* [WORK REQUIRED]
Every line of the records below that holds the word "model" belongs in the answer.

* [DATA SECTION]
===
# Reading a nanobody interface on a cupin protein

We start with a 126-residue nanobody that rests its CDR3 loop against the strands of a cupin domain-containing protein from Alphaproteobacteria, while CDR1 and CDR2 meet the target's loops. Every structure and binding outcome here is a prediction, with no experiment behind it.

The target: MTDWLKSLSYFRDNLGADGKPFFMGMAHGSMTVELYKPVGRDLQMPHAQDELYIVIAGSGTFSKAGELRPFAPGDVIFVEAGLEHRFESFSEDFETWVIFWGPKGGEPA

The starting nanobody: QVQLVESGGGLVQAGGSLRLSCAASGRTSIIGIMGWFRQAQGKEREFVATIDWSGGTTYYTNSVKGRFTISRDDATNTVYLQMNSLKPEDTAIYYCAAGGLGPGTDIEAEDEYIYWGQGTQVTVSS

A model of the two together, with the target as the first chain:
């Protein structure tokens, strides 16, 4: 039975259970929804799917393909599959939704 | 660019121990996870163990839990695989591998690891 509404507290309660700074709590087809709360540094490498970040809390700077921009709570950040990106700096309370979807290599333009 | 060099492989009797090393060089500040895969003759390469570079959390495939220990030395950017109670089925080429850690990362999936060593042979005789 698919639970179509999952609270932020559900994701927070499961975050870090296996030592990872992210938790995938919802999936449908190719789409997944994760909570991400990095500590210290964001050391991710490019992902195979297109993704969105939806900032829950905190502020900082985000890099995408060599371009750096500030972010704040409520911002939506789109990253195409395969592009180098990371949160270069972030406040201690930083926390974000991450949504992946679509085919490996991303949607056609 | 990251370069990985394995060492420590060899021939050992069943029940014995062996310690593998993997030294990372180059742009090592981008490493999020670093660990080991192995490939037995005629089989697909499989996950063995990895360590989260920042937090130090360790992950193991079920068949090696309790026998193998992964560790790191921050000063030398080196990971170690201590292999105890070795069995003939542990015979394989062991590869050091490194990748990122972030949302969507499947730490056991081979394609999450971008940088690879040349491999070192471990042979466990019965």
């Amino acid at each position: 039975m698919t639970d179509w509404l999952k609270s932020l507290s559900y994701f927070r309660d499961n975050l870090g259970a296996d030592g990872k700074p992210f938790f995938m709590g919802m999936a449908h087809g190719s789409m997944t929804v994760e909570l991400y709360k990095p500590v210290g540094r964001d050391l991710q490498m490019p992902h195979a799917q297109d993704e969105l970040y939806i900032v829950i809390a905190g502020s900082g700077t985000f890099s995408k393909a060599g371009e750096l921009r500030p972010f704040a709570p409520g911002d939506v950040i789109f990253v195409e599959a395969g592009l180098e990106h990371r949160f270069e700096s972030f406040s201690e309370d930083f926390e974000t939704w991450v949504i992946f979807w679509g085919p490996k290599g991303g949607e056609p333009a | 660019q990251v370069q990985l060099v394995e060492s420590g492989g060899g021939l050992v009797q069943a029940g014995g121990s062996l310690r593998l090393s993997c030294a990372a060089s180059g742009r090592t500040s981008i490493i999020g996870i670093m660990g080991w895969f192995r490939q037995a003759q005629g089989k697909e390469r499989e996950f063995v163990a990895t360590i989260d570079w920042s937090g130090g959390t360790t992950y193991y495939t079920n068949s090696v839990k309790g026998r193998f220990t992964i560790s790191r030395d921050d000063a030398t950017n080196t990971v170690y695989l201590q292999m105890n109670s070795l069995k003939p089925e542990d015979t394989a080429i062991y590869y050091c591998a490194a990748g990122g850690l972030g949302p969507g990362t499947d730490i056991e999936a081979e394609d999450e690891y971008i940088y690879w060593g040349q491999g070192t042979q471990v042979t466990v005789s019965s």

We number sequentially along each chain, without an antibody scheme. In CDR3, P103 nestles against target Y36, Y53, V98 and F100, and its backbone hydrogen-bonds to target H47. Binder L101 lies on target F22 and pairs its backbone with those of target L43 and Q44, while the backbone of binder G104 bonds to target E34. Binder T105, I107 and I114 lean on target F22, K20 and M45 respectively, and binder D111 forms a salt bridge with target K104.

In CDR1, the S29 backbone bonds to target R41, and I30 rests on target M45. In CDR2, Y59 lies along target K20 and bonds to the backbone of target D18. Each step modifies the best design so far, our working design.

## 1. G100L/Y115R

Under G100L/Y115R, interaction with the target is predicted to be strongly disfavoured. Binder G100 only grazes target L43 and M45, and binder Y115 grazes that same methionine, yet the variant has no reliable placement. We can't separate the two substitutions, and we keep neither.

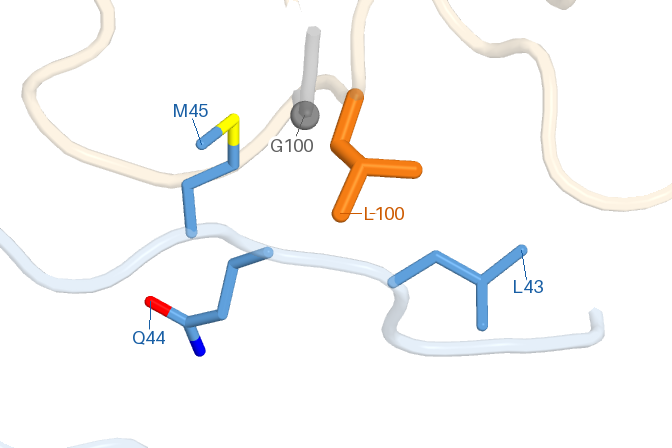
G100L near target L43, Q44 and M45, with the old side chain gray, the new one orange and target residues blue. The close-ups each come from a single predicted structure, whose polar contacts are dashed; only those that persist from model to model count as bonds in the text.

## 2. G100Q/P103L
===
* [OUTPUT OF THE EXERCISE]
A model of the two together, with the target as the first chain:
G100L near target L43, Q44 and M45, with the old side chain gray, the new one orange and target residues blue. The close-ups each come from a single predicted structure, whose polar contacts are dashed; only those that persist from model to model count as bonds in the text.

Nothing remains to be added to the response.